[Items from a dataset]
%%
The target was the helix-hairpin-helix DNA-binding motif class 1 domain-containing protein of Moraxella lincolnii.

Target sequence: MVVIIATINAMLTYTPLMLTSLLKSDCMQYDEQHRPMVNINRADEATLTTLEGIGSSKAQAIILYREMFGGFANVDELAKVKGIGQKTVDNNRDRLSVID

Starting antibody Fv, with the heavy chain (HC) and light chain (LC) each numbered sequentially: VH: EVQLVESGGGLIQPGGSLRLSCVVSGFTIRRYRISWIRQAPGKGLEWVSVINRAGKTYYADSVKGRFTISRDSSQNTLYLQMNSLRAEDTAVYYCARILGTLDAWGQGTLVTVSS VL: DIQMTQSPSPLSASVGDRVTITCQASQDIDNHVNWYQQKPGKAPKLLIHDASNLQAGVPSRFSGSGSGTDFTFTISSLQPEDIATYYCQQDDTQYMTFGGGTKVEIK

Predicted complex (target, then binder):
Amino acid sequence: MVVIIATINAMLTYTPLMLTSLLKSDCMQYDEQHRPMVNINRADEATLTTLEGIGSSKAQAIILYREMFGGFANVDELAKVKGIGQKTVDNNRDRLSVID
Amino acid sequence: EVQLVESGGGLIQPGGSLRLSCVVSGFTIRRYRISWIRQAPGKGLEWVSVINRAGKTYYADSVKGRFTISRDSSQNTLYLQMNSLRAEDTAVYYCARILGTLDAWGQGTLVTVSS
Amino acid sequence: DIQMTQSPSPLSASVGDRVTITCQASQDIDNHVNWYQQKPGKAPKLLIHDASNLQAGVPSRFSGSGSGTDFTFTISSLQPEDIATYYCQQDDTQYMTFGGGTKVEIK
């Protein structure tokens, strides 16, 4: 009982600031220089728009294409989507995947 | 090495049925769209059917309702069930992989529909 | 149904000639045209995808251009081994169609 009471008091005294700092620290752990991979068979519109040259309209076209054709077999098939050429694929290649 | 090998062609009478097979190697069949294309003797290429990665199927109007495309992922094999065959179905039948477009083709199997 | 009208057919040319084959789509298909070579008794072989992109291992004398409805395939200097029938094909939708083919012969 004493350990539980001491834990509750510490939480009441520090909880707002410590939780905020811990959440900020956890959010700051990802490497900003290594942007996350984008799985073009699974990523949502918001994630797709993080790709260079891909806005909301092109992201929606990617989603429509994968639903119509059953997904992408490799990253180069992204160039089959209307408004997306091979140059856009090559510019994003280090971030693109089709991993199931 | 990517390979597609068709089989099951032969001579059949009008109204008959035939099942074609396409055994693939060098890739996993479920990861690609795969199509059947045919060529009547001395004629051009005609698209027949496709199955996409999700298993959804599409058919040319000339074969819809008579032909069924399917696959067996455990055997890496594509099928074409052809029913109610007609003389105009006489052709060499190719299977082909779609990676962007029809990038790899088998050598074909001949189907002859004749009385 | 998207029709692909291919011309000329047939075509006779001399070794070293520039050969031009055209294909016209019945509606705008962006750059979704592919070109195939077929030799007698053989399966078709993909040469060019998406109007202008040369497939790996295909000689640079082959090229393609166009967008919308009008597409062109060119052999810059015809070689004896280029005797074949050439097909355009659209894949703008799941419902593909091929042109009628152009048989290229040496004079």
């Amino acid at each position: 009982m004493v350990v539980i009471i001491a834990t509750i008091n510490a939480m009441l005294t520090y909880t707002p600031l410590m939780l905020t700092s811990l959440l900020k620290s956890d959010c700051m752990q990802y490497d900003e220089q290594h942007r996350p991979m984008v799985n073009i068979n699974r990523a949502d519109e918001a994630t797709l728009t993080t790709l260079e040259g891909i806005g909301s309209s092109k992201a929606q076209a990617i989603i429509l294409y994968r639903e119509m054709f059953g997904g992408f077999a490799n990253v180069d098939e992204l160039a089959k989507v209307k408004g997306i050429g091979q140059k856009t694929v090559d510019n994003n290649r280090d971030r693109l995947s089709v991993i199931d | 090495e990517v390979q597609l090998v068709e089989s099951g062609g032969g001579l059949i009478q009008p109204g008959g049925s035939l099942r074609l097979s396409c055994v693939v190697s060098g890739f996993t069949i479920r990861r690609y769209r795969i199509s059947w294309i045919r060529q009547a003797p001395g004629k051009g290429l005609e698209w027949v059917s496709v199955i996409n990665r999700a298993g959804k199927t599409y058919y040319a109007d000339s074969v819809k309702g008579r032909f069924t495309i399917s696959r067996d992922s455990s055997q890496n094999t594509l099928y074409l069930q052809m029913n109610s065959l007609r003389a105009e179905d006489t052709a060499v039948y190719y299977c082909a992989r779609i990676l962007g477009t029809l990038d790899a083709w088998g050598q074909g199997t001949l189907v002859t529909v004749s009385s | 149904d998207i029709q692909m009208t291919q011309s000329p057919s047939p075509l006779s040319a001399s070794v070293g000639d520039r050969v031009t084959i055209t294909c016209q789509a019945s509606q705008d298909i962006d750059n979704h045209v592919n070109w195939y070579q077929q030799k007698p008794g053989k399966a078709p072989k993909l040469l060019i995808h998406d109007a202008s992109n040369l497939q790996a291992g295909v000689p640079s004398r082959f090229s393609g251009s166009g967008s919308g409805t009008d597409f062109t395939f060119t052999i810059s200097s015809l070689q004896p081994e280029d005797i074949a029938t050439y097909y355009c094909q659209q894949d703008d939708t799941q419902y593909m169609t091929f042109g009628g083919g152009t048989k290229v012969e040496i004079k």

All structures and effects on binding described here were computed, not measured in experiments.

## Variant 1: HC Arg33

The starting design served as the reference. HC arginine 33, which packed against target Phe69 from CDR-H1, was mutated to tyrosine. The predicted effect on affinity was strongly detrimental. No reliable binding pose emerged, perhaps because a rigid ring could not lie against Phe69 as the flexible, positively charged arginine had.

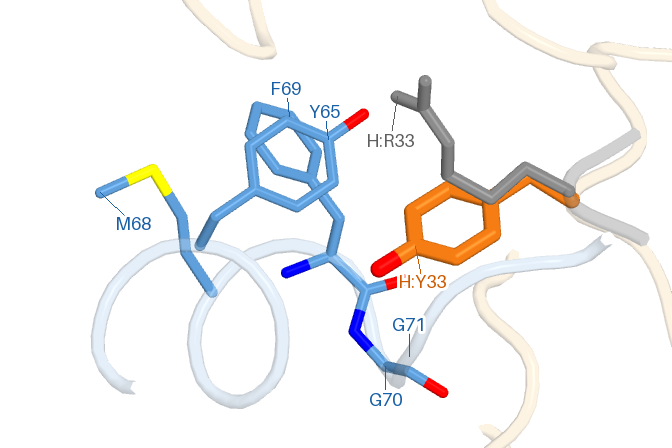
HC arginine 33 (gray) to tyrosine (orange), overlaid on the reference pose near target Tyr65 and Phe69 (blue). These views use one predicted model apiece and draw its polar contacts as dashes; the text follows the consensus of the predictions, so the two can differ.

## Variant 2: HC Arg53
%%
#### WHAT IS REQUIRED:
Please return every line of the records above that contains the word "binding".

#### ANSWER TO THE PROBLEM:
The target was the helix-hairpin-helix DNA-binding motif class 1 domain-containing protein of Moraxella lincolnii.
All structures and effects on binding described here were computed, not measured in experiments.
The starting design served as the reference. HC arginine 33, which packed against target Phe69 from CDR-H1, was mutated to tyrosine. The predicted effect on affinity was strongly detrimental. No reliable binding pose emerged, perhaps because a rigid ring could not lie against Phe69 as the flexible, positively charged arginine had.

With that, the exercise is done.